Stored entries
[Start of Attachment]

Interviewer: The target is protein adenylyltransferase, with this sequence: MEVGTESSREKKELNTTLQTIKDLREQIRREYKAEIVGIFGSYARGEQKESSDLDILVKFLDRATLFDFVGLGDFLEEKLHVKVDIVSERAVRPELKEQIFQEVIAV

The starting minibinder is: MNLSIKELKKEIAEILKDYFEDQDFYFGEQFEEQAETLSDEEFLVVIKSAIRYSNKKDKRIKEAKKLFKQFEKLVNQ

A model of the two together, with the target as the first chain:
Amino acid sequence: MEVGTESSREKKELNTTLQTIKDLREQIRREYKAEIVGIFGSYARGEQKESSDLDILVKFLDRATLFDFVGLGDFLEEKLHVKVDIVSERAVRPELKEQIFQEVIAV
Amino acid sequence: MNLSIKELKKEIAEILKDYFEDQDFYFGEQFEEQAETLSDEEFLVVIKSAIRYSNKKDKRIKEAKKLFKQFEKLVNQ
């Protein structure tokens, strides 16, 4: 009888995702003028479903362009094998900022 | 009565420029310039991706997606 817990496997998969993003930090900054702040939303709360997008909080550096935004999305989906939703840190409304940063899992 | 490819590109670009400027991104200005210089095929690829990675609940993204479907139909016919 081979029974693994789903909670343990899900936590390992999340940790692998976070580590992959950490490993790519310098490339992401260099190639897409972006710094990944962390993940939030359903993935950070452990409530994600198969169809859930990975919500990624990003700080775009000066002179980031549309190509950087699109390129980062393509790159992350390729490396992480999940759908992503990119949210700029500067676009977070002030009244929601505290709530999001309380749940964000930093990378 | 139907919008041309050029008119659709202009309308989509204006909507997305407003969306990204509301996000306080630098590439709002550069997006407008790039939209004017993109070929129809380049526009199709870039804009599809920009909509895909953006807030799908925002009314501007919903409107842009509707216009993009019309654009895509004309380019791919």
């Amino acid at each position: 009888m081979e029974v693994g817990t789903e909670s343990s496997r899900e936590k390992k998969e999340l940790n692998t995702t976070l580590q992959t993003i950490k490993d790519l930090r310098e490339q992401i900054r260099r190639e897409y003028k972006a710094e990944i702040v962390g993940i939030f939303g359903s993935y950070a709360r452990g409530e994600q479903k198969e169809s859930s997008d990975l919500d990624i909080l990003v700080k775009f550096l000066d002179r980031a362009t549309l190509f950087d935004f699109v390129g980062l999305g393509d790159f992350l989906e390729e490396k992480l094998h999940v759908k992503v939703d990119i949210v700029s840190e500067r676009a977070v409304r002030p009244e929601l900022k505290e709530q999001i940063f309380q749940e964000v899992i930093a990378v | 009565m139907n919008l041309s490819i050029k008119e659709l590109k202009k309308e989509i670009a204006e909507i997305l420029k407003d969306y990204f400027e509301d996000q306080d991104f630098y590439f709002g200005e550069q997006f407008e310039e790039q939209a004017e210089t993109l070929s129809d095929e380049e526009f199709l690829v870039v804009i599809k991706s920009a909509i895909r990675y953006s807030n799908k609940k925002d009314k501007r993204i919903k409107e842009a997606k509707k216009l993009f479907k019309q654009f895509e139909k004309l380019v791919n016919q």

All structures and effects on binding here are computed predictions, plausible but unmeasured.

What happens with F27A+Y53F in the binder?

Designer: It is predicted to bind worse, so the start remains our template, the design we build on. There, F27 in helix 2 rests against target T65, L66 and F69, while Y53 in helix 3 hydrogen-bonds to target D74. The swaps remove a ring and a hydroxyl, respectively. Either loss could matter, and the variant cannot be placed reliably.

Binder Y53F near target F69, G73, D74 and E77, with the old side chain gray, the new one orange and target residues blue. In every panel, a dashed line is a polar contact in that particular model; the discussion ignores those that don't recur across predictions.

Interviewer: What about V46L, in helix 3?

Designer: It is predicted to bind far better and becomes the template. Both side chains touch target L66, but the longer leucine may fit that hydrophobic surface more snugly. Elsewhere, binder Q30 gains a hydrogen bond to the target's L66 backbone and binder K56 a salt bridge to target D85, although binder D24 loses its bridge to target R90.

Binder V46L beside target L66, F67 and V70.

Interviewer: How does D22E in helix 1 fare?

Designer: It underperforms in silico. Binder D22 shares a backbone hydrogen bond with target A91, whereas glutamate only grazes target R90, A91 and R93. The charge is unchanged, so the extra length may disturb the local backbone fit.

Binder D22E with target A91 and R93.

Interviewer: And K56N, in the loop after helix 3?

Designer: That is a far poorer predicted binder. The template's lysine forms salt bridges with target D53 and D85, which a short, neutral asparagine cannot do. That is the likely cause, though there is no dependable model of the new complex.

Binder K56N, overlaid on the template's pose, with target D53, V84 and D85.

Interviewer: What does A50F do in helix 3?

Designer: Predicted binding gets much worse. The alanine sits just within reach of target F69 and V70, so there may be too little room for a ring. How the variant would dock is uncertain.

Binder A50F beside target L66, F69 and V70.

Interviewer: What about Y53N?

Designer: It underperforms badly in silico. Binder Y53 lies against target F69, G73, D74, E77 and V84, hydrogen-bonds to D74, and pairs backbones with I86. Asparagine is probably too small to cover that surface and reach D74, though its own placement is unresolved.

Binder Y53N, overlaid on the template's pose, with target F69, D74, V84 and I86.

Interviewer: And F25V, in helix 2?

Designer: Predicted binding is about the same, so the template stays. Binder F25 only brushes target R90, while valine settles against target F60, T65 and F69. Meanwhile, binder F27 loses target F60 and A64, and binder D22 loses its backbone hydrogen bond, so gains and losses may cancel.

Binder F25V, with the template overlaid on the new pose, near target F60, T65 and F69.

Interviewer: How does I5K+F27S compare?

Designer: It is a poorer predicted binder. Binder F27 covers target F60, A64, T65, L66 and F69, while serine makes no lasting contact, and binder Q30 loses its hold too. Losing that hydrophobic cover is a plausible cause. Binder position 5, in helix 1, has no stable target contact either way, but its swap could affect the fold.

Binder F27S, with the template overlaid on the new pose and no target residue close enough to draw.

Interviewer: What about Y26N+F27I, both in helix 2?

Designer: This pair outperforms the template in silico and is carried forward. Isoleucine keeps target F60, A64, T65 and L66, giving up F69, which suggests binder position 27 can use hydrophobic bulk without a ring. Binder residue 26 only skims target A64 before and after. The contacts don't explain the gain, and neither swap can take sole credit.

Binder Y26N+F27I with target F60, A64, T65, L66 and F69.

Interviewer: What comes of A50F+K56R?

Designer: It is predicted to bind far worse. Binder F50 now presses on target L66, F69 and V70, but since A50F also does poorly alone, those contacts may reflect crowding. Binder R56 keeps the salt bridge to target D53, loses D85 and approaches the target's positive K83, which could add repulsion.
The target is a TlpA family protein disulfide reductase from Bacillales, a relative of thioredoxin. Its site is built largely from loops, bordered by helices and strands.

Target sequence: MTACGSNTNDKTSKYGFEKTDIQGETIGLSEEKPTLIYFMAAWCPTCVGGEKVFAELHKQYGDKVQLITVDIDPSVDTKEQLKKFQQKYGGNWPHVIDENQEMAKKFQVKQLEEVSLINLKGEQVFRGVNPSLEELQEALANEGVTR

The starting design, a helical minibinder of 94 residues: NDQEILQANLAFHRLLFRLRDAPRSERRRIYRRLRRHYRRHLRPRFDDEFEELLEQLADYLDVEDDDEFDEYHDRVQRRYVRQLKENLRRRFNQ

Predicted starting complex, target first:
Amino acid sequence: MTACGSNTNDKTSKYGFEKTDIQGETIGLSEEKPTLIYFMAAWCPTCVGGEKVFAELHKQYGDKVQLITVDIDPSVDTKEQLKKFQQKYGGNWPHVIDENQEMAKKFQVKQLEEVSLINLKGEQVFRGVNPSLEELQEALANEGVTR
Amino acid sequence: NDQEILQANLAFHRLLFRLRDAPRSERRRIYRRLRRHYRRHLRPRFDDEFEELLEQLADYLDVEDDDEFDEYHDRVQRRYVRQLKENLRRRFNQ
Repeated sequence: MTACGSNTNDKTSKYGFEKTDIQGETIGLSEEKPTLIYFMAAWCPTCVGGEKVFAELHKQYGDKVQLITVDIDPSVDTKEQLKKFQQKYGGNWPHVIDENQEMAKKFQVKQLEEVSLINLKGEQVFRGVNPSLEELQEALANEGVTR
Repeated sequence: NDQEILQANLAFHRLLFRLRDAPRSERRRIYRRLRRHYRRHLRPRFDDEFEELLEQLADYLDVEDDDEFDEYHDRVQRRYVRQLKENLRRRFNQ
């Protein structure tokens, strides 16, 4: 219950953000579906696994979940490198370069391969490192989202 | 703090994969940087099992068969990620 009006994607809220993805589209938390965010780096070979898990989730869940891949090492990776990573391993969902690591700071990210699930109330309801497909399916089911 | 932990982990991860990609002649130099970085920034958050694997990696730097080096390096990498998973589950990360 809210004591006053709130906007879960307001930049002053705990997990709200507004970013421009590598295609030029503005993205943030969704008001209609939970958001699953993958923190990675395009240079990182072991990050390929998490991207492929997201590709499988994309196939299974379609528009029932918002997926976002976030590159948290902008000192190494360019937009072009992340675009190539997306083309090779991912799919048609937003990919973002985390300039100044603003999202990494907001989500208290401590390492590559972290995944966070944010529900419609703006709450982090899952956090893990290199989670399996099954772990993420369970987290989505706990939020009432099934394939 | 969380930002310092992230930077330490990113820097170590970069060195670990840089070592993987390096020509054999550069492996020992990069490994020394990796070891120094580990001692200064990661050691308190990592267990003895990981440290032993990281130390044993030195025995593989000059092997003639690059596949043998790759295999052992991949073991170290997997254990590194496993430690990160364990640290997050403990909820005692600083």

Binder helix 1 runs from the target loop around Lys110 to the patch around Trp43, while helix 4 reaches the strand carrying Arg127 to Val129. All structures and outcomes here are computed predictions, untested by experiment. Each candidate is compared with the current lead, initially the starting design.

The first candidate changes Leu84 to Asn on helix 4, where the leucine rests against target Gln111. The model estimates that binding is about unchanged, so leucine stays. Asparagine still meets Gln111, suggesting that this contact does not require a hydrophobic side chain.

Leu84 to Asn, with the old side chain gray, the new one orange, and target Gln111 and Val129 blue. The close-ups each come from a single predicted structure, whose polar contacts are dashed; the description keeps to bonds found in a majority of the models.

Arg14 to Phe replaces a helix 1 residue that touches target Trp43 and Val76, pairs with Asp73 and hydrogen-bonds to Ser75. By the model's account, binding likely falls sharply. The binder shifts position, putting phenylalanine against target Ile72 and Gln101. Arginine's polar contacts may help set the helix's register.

[End of Attachment]

YOUR INSTRUCTIONS
Reproduce exactly the lines above from the line with "Designer: It is predicted to bind far worse." to the line with "The target is a", including both, and add nothing.

ANSWER BOX
Designer: It is predicted to bind far worse. Binder F50 now presses on target L66, F69 and V70, but since A50F also does poorly alone, those contacts may reflect crowding. Binder R56 keeps the salt bridge to target D53, loses D85 and approaches the target's positive K83, which could add repulsion.
The target is a TlpA family protein disulfide reductase from Bacillales, a relative of thioredoxin. Its site is built largely from loops, bordered by helices and strands.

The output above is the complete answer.